La realtà delle blockchain è interessante: da un lato non c’è un indirizzo organico e strutturato allo sviluppo della tecnologia, e questo comporta performance e consumi energetici proibitivi. D’altro lato la chimera del facile guadagno porta gli sviluppatori a saltare di palo in frasca, contribuendo proprio a quelle repentine variazioni del valore delle singole applicazioni che scoraggiano le aziende dall’adottare queste innovazioni.
L’operational excellence è la versione digitale di metodi di gestione del business ben conosciuti, come l’analisi e il miglioramento dei processi. Quando si pensava di aver raschiato il fondo del barile per estrarre efficienze da attività come approvvigionamenti, fatturazione, produzione e logistica, adesso adottiamo robot ed intelligenza artificiale per convincere i clienti a dare più soldi a consulenti e software house. In questo caso l’hype è presto detto: si cerca di far credere che spruzzando dosi abbondanti di robotica ed algoritmi intelligenti sul business, all’improvviso si possano risparmiare ulteriore risorse e fatiche.
La realtà è ovviamente più complessa, perché ogni lavoratore di qualsiasi processo aziendale normalmente esegue una moltitudine di attività, e solo quelle assolutamente ripetitive possono essere robotizzate. Un impatto importante di queste tecnologie è il rientro di migliaia di posti di lavoro da paesi in via in sviluppo come l’India a poche decine in USA. Questi robot costano $15,000 ma lavorano 24 ore al giorno, e consentono quindi di annullare il vantaggio competitivo dei paesi con costo del lavoro inferiore.

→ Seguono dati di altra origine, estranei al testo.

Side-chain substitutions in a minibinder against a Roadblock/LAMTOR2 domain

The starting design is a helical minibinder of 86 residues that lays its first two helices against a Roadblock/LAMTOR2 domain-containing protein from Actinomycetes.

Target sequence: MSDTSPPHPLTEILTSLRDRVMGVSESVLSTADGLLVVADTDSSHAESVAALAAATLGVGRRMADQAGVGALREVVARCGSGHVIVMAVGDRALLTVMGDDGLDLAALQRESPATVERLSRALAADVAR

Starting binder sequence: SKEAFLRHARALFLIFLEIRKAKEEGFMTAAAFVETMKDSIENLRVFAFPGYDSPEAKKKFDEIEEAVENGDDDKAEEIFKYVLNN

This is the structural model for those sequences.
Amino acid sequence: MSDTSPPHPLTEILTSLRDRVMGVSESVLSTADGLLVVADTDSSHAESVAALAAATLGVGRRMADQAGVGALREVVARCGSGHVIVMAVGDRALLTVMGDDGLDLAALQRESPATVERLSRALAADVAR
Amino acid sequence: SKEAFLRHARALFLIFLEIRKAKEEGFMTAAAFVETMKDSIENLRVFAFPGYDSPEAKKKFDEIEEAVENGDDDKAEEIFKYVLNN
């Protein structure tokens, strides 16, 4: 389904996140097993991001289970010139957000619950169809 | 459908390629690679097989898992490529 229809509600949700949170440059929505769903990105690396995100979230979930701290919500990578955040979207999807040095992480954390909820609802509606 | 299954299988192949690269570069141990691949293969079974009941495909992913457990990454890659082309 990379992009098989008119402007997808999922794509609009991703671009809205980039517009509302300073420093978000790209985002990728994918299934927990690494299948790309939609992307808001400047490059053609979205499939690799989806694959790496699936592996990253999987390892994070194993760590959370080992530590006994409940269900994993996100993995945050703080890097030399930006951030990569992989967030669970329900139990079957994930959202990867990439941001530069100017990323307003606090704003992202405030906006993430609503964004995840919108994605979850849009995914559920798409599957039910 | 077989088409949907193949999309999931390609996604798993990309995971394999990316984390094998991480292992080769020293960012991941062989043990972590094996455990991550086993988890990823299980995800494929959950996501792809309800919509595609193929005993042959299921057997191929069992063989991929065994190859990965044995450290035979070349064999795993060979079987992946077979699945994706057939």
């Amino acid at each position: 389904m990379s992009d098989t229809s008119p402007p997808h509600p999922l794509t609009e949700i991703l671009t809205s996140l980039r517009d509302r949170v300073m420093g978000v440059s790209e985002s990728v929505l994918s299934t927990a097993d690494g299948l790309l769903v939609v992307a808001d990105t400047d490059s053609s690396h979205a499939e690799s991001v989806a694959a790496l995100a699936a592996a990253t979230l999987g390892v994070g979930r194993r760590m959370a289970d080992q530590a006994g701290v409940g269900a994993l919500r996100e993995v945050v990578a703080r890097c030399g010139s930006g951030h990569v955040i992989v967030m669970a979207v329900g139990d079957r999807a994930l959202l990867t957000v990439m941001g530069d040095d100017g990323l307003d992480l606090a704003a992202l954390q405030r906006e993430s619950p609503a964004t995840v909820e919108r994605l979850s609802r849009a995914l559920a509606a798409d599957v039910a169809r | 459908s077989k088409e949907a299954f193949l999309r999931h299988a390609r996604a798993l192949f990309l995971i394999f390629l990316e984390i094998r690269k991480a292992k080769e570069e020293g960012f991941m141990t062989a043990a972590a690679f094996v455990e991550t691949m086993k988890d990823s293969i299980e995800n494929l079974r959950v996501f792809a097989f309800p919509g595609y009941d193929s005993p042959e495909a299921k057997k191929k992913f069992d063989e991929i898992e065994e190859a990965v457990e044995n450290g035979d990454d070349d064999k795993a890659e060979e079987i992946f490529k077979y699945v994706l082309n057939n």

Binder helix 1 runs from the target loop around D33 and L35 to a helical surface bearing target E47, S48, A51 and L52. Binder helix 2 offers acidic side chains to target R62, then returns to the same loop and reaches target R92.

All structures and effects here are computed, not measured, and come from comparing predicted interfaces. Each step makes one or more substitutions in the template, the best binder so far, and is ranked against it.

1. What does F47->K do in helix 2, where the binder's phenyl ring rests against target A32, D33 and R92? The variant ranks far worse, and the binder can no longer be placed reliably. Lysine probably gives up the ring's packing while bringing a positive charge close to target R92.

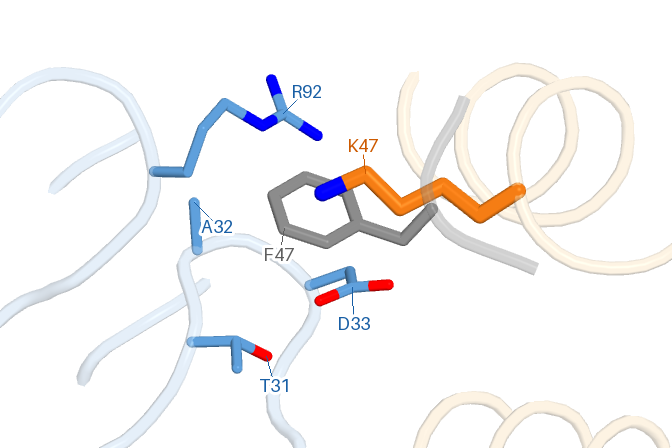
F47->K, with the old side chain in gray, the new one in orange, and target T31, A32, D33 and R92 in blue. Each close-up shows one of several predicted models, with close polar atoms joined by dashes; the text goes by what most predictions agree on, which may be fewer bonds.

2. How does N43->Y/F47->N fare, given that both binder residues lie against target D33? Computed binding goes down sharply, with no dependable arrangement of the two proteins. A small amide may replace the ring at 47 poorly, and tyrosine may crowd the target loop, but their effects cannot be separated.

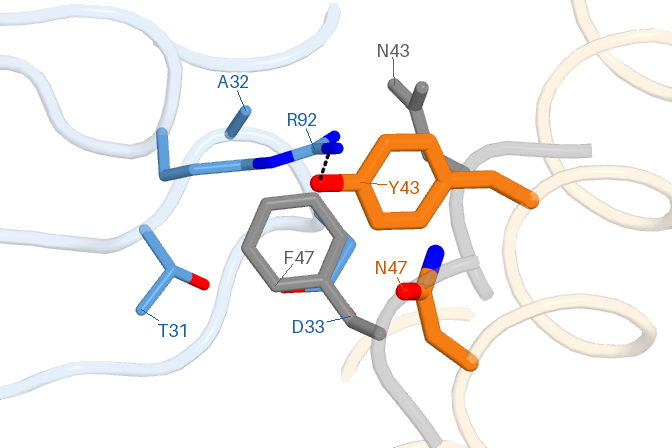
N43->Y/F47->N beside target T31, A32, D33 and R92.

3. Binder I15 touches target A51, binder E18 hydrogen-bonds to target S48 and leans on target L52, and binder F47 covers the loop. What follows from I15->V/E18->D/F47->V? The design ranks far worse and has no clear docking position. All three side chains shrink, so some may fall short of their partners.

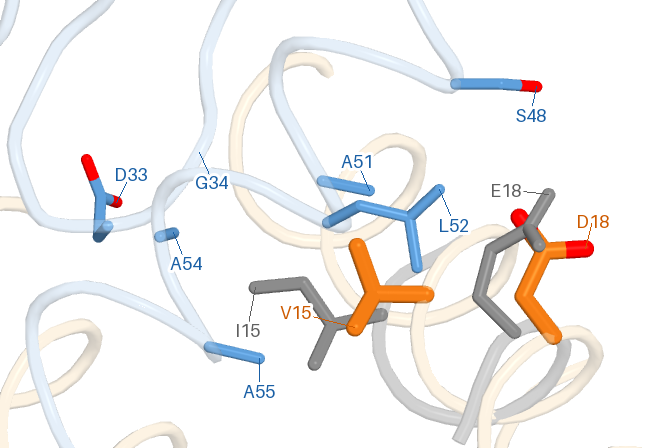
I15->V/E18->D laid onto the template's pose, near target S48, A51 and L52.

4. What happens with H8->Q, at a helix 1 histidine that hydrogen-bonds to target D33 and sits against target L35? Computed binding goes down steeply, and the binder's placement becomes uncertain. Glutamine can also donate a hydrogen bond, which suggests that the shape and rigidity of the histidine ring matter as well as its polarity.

Questa rubrica è dedicata a Millenial e Gen Z che entrano e crescono professionalmente in un business sempre più globalizzato e reso piatto dalle tecnologie digitali che facilitano l’accesso a informazioni e risorse sparse per il mondo. Senza riprendere le simpatiche imitazioni di Maurizio Crozza, dobbiamo pensare che ogni mattina in Africa, Cina o America si svegliano coetanei pronti a correre per migliorare la propria capacità di spesa e qualità della vita. Si può correre più veloce di loro, o si può trovare la nicchia di mercato meno competitiva. Nel distinguere tra hype e realtà riusciamo a separare la fuffa dalle tecnologie ed aree di sviluppo veramente importanti, e magari prenderci un leggero vantaggio sugli inseguitori.